Check every line of the data for the string "crowding" and copy the ones that have it.

Segment Start: EXTRACTED INFORMATION

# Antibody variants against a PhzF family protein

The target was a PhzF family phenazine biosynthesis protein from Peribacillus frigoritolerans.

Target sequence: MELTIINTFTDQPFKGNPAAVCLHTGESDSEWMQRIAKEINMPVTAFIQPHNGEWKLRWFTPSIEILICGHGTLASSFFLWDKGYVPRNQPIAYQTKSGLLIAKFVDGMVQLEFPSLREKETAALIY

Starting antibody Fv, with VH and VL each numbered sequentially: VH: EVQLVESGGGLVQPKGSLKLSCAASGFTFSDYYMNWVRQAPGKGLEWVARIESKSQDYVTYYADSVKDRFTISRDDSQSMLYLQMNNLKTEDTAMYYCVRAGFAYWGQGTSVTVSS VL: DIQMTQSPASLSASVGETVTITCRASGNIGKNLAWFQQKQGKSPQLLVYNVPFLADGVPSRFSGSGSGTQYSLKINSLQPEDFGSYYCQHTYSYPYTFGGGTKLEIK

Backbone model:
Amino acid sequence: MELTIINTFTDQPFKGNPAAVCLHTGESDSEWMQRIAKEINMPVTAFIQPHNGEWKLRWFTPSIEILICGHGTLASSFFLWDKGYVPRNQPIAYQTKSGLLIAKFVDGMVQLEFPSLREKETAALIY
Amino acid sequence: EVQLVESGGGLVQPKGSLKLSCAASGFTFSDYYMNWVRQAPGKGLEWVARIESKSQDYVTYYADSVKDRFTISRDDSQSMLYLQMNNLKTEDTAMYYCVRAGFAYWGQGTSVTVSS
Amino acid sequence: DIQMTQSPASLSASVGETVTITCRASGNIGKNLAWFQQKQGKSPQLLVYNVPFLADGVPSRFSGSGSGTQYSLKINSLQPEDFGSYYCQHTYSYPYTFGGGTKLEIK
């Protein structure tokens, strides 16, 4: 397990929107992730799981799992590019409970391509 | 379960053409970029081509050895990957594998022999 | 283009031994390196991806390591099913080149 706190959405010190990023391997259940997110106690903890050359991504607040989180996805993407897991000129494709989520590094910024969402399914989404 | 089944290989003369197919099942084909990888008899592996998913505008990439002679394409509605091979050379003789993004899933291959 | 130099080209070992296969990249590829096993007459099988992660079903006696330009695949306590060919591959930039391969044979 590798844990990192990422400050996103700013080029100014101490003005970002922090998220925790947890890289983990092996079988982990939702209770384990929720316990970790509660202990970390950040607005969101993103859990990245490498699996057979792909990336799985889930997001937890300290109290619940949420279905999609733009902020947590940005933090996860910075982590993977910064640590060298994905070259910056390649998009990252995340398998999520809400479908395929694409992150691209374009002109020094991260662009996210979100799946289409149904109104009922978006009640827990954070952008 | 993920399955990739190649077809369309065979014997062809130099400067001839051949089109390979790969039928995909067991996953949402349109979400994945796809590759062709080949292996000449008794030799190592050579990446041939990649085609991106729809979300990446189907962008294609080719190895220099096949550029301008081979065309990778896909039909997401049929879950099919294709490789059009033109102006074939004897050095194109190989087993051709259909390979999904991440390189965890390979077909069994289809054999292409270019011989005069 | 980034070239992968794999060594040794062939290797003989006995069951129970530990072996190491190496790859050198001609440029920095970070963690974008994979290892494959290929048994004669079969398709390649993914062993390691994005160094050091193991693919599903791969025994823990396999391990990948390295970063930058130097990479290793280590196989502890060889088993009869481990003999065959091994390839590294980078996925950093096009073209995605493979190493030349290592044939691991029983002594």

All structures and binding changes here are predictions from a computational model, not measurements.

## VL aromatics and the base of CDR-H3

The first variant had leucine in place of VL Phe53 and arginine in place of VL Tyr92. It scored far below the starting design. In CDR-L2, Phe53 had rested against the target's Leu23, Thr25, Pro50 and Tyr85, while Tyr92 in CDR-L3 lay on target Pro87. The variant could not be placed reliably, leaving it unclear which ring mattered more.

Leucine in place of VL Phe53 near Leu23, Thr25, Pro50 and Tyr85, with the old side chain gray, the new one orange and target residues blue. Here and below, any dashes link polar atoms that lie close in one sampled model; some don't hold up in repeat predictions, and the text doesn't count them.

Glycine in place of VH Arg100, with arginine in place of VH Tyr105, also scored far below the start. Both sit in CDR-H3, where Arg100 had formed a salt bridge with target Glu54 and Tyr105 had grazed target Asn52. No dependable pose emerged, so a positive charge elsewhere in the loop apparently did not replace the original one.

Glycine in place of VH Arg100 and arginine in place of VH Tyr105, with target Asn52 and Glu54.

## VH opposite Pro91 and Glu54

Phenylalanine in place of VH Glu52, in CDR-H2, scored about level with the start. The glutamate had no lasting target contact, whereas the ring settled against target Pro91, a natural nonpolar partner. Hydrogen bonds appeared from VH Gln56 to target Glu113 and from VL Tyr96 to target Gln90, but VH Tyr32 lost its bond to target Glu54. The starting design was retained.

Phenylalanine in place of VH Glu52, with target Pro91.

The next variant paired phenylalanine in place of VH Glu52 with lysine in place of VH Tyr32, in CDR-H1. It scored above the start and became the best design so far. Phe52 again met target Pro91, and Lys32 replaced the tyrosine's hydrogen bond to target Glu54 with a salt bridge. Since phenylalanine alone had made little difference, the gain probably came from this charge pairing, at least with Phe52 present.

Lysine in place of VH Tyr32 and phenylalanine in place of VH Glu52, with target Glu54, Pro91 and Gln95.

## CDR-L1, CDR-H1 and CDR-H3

Segment End: EXTRACTED INFORMATION
Segment Start: EXTRACTED INFORMATION

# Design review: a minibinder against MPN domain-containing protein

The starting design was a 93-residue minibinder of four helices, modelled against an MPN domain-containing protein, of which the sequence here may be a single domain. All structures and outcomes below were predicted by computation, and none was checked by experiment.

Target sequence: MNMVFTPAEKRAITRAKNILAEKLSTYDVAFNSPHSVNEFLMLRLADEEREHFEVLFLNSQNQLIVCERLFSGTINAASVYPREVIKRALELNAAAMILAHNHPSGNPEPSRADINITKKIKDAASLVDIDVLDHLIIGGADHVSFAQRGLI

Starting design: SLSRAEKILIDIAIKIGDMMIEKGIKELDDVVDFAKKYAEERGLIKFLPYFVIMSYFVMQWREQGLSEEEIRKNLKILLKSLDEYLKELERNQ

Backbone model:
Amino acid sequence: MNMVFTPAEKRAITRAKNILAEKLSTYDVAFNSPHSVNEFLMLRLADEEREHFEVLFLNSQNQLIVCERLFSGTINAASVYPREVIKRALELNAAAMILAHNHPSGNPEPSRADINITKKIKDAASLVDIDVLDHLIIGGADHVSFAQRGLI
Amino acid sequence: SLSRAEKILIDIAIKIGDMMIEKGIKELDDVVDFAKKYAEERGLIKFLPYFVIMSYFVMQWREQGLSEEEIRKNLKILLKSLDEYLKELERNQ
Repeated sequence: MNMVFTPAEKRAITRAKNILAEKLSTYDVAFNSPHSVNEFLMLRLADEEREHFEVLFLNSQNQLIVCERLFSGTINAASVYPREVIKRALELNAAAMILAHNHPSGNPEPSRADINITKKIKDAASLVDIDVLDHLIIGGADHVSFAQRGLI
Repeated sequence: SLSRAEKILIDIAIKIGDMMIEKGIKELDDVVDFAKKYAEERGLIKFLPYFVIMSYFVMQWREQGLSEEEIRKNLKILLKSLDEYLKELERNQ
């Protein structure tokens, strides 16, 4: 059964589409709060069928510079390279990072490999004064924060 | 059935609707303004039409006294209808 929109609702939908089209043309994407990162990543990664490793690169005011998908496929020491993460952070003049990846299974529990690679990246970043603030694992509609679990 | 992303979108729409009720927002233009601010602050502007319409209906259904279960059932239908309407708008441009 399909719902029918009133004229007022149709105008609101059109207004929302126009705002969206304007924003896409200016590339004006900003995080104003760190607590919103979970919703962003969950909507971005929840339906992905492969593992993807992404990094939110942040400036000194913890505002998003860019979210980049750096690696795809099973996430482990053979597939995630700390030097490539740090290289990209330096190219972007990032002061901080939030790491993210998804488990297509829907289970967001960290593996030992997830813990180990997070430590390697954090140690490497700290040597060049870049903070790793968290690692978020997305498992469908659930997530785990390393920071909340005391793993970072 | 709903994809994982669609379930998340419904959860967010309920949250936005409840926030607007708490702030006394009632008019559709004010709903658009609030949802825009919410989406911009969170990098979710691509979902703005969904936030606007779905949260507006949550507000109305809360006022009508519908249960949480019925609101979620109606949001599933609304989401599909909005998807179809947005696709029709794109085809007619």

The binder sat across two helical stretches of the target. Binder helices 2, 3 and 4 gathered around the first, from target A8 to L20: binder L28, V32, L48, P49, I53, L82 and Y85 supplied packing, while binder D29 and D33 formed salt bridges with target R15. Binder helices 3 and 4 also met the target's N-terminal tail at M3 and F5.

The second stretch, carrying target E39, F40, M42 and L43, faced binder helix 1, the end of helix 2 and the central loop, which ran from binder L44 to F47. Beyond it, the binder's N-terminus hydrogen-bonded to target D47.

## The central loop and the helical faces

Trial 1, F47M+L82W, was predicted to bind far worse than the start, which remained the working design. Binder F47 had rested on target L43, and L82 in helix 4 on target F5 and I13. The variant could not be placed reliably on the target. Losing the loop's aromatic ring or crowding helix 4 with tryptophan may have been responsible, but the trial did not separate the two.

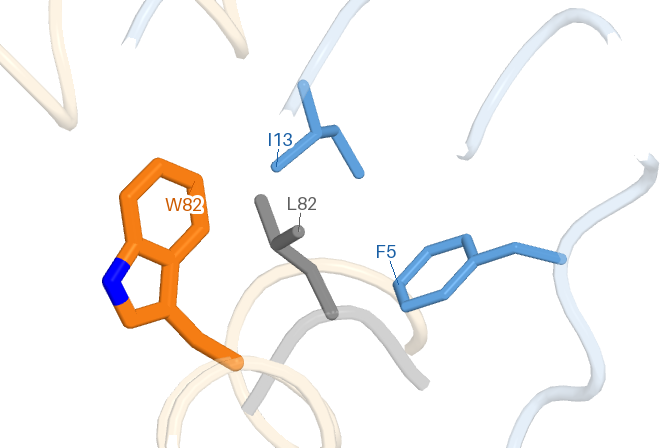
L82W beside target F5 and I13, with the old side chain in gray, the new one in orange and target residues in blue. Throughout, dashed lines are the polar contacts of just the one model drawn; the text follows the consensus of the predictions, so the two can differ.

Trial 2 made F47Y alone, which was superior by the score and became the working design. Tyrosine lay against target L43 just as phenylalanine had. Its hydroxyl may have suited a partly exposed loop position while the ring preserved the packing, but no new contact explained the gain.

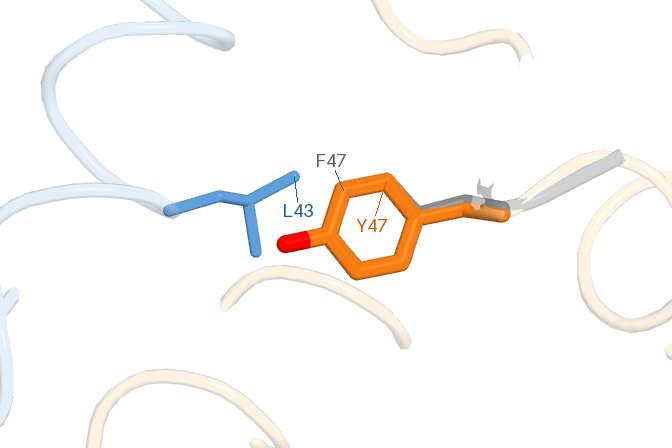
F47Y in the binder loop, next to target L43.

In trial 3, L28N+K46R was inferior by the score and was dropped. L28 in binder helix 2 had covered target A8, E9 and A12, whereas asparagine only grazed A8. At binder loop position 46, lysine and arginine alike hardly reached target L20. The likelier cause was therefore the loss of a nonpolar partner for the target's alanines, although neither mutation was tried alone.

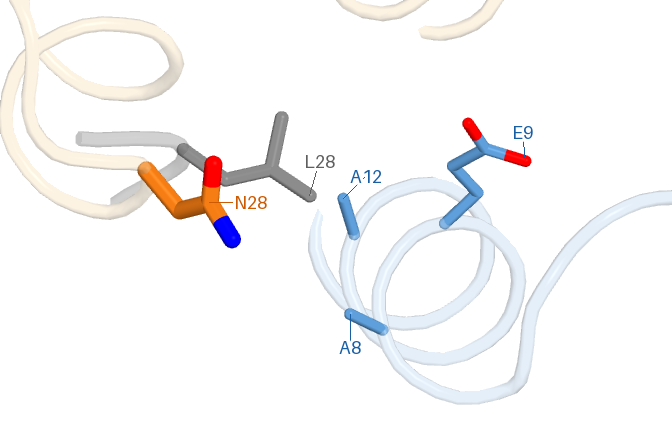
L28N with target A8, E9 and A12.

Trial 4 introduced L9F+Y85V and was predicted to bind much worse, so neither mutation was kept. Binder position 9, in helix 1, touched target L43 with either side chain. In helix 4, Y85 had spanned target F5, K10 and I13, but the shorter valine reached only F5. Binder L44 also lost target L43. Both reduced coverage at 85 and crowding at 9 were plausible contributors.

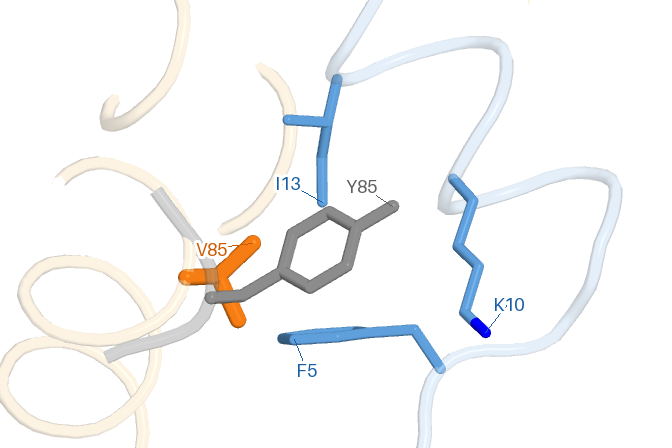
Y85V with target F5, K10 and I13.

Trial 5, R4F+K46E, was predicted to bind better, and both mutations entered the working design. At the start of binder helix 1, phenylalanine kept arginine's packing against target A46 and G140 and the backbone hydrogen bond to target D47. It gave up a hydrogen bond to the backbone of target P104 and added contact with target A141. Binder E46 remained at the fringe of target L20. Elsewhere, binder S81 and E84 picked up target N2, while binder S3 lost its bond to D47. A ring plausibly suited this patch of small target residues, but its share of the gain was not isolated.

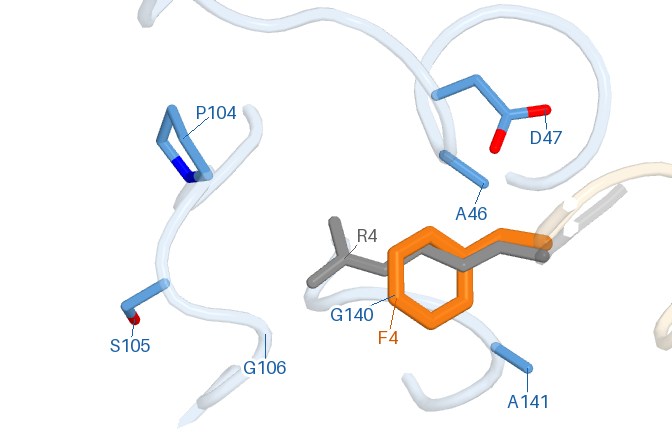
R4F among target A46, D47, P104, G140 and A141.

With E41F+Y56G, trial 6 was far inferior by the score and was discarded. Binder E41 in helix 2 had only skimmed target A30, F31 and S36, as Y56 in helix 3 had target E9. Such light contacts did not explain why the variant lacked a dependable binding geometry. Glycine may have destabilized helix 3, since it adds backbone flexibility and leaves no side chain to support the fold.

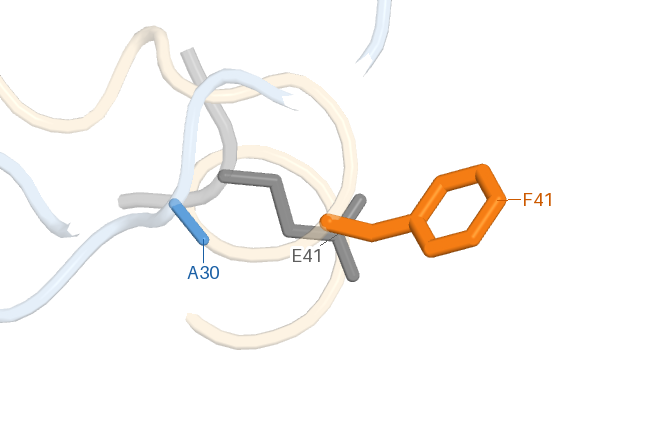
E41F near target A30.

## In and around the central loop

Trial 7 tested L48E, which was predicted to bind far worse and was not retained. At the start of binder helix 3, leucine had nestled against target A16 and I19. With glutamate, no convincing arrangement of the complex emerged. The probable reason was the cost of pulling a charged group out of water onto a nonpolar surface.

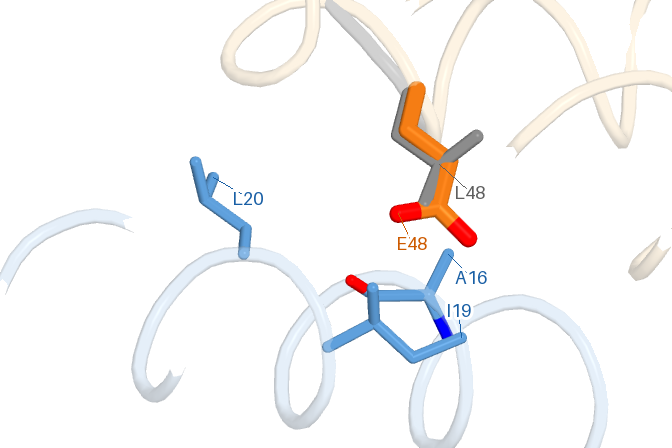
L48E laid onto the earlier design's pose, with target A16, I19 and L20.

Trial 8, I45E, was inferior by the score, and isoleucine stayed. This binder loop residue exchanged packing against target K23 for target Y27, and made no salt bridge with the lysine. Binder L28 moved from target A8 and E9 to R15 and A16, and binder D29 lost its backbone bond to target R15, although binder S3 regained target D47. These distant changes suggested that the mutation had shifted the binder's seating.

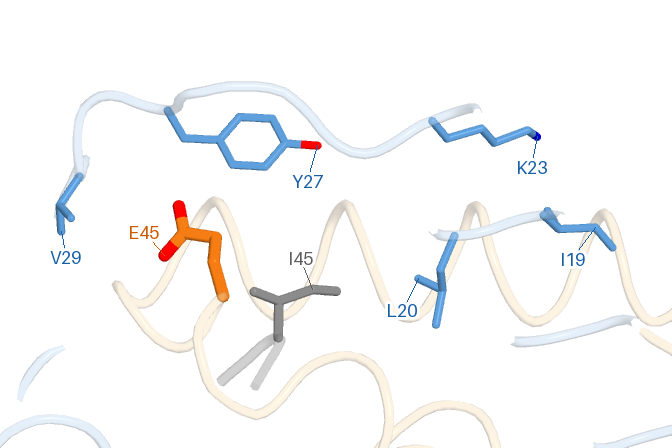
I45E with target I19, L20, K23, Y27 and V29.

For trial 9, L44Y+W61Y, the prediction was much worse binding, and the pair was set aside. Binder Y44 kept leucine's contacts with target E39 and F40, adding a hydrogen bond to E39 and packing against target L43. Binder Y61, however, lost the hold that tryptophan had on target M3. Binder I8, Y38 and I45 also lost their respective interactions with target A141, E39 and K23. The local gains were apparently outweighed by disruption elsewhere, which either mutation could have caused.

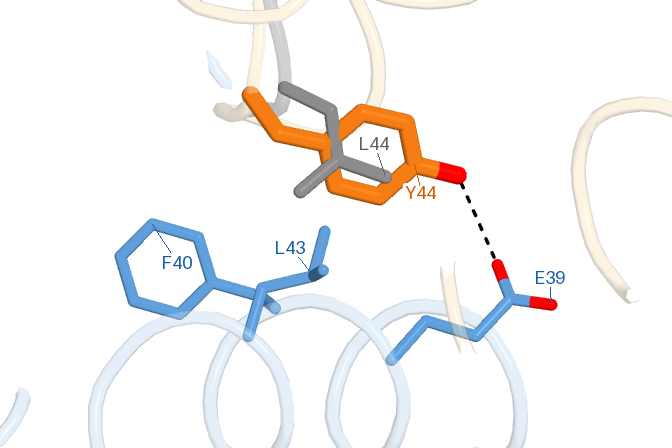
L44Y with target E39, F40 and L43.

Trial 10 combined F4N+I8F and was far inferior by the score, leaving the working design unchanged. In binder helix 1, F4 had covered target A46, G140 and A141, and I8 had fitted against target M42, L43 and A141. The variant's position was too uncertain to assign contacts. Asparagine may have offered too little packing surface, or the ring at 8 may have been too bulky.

Segment End: EXTRACTED INFORMATION
Segment Start: EXTRACTED INFORMATION

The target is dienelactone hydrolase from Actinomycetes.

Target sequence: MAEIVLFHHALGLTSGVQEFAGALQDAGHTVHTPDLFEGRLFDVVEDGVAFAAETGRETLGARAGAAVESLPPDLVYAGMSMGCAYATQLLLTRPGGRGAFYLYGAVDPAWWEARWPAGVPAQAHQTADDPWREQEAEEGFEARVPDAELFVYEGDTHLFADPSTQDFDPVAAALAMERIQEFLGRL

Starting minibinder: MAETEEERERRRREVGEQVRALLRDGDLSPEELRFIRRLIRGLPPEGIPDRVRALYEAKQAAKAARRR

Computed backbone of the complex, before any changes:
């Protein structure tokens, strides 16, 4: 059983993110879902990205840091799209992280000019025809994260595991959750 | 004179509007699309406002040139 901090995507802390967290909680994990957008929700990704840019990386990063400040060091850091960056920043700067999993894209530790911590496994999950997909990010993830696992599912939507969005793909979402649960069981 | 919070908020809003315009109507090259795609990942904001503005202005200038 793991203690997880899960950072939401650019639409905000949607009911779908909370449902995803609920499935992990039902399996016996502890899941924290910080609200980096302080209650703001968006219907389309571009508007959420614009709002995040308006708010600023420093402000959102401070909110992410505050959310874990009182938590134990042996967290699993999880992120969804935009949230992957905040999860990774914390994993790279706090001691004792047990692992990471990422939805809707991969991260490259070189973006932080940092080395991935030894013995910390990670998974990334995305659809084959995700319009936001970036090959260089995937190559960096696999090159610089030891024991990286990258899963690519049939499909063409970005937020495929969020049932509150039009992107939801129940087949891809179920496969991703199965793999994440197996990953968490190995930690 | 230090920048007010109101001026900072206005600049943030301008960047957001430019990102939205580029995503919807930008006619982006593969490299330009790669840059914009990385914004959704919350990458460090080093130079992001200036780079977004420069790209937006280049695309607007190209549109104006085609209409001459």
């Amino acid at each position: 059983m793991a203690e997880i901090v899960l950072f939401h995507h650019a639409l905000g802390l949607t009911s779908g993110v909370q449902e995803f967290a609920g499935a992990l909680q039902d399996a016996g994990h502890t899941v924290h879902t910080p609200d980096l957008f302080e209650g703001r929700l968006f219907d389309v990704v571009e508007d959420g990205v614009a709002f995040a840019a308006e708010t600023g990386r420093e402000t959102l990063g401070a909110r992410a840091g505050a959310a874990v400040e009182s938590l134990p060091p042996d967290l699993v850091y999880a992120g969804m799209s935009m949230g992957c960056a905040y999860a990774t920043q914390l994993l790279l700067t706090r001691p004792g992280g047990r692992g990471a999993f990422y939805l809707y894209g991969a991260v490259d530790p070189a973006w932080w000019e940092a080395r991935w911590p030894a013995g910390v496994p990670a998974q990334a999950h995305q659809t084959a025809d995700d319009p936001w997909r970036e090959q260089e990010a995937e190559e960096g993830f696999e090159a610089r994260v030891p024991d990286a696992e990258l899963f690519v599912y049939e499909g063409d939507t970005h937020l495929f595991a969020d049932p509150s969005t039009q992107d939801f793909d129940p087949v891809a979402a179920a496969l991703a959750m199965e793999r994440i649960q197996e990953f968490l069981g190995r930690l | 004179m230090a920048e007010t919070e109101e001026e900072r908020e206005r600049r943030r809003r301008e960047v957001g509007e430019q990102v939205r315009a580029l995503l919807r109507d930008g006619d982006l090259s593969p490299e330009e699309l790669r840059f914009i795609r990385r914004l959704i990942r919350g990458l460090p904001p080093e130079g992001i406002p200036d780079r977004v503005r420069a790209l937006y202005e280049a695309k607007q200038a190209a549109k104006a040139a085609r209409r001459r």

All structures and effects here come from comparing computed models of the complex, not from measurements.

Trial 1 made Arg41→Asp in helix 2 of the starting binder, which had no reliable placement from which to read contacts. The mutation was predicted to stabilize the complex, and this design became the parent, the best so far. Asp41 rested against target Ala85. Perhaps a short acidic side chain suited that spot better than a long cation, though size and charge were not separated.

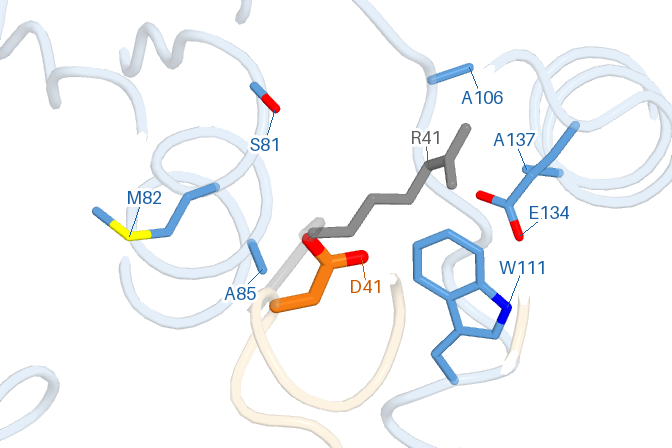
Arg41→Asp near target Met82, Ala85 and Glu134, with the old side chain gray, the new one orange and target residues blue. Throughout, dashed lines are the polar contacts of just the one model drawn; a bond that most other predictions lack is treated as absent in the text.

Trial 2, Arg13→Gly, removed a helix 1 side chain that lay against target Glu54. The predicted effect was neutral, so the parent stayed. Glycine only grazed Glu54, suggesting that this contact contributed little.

Segment End: EXTRACTED INFORMATION

TASK SOLUTION:
Trial 1, F47M+L82W, was predicted to bind far worse than the start, which remained the working design. Binder F47 had rested on target L43, and L82 in helix 4 on target F5 and I13. The variant could not be placed reliably on the target. Losing the loop's aromatic ring or crowding helix 4 with tryptophan may have been responsible, but the trial did not separate the two.
Trial 4 introduced L9F+Y85V and was predicted to bind much worse, so neither mutation was kept. Binder position 9, in helix 1, touched target L43 with either side chain. In helix 4, Y85 had spanned target F5, K10 and I13, but the shorter valine reached only F5. Binder L44 also lost target L43. Both reduced coverage at 85 and crowding at 9 were plausible contributors.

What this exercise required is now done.